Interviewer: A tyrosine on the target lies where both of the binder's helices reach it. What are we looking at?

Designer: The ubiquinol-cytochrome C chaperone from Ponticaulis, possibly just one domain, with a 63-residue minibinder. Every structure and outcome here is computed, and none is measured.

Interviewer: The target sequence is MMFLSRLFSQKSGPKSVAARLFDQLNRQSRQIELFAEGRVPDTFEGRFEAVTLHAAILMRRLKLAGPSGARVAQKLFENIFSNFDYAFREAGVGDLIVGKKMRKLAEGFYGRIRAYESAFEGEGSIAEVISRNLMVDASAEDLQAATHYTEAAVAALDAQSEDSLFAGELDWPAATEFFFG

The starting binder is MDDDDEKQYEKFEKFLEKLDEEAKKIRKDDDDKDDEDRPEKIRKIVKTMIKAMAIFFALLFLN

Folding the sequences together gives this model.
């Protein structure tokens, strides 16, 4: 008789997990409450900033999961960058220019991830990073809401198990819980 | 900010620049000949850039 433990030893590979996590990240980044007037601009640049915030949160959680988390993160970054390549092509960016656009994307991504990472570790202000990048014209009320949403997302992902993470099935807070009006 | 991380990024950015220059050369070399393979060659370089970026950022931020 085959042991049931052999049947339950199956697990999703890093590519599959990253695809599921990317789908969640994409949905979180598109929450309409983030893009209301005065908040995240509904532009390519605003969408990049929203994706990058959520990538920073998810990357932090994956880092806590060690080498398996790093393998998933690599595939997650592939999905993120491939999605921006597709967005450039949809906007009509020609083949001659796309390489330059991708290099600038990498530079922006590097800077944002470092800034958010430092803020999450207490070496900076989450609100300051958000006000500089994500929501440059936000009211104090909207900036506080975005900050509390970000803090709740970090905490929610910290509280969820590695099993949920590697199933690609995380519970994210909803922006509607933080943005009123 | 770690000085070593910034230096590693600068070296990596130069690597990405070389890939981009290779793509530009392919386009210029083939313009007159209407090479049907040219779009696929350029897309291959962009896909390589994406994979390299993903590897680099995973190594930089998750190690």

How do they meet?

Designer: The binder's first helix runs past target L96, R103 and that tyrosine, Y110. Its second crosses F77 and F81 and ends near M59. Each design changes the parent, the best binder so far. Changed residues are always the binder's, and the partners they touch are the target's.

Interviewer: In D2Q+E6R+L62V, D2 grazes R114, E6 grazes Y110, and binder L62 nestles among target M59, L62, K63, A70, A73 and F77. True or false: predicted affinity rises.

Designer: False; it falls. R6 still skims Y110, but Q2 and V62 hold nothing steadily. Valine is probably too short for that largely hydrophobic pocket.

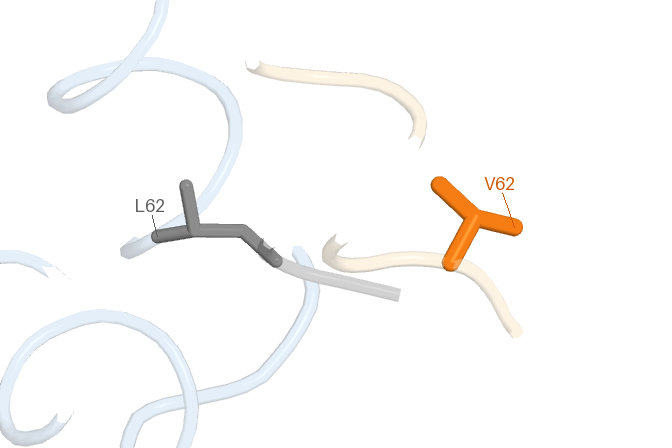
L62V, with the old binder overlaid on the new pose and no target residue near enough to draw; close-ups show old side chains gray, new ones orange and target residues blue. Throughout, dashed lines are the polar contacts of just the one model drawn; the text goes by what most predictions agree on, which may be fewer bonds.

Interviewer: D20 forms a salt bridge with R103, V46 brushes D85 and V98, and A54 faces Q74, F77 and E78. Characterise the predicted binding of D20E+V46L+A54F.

===============

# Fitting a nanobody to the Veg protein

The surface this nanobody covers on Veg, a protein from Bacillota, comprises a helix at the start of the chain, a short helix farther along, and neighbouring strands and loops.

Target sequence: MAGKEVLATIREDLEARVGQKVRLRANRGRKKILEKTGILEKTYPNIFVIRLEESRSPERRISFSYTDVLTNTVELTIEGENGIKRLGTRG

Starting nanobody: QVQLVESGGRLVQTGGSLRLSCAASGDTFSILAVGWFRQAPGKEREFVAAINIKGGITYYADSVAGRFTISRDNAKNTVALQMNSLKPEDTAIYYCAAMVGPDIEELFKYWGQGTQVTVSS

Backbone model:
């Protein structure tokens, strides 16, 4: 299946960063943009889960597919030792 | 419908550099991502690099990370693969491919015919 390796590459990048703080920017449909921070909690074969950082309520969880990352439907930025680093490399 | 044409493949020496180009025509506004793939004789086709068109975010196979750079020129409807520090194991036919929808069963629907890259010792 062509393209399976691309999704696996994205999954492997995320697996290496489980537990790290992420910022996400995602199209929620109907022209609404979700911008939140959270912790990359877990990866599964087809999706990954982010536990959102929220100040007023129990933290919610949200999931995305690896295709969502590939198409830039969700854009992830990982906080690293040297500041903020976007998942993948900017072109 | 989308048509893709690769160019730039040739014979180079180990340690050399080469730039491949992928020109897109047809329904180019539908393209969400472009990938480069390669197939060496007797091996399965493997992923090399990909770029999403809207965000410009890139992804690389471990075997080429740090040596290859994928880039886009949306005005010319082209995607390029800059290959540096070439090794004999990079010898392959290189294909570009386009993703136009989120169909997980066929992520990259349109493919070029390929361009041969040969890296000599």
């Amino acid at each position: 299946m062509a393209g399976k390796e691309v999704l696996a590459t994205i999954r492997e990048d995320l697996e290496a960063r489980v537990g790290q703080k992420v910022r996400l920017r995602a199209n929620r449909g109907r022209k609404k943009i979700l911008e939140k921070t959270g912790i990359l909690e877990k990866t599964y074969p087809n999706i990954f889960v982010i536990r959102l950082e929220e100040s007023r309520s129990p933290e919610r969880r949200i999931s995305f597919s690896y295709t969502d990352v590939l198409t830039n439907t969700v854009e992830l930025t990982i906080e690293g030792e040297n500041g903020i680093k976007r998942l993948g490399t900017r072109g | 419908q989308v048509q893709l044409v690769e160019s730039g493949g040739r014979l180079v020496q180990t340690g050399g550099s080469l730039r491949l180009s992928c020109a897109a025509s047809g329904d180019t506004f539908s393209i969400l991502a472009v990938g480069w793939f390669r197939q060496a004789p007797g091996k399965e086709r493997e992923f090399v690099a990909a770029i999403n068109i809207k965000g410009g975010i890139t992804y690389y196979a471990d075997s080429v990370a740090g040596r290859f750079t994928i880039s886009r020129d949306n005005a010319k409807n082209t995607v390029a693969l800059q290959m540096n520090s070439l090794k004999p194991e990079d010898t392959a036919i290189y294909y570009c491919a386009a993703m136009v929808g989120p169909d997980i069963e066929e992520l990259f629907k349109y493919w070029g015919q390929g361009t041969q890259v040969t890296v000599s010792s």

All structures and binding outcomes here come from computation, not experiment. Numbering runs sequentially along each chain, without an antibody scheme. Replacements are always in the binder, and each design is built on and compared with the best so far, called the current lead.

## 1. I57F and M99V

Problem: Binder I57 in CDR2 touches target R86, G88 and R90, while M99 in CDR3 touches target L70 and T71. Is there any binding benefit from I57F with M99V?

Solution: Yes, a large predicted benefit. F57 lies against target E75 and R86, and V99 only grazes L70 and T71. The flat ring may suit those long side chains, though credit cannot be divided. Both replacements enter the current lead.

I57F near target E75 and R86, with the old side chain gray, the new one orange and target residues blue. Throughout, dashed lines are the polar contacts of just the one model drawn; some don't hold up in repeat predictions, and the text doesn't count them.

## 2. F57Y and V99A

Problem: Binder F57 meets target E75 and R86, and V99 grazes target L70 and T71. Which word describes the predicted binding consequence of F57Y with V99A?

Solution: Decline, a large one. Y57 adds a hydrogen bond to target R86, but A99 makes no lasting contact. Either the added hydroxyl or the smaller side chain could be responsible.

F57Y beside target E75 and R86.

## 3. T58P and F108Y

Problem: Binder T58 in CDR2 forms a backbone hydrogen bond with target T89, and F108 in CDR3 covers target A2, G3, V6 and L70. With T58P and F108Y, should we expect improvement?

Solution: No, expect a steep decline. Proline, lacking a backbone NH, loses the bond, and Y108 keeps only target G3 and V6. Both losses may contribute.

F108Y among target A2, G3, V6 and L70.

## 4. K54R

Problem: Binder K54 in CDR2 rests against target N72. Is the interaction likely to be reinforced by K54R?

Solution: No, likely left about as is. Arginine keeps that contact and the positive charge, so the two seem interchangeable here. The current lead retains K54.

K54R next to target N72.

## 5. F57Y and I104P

===============

# ASSIGNMENT:
Return every line in the records that includes the string "hold".

# ANSWER BOX:
Designer: False; it falls. R6 still skims Y110, but Q2 and V62 hold nothing steadily. Valine is probably too short for that largely hydrophobic pocket.
I57F near target E75 and R86, with the old side chain gray, the new one orange and target residues blue. Throughout, dashed lines are the polar contacts of just the one model drawn; some don't hold up in repeat predictions, and the text doesn't count them.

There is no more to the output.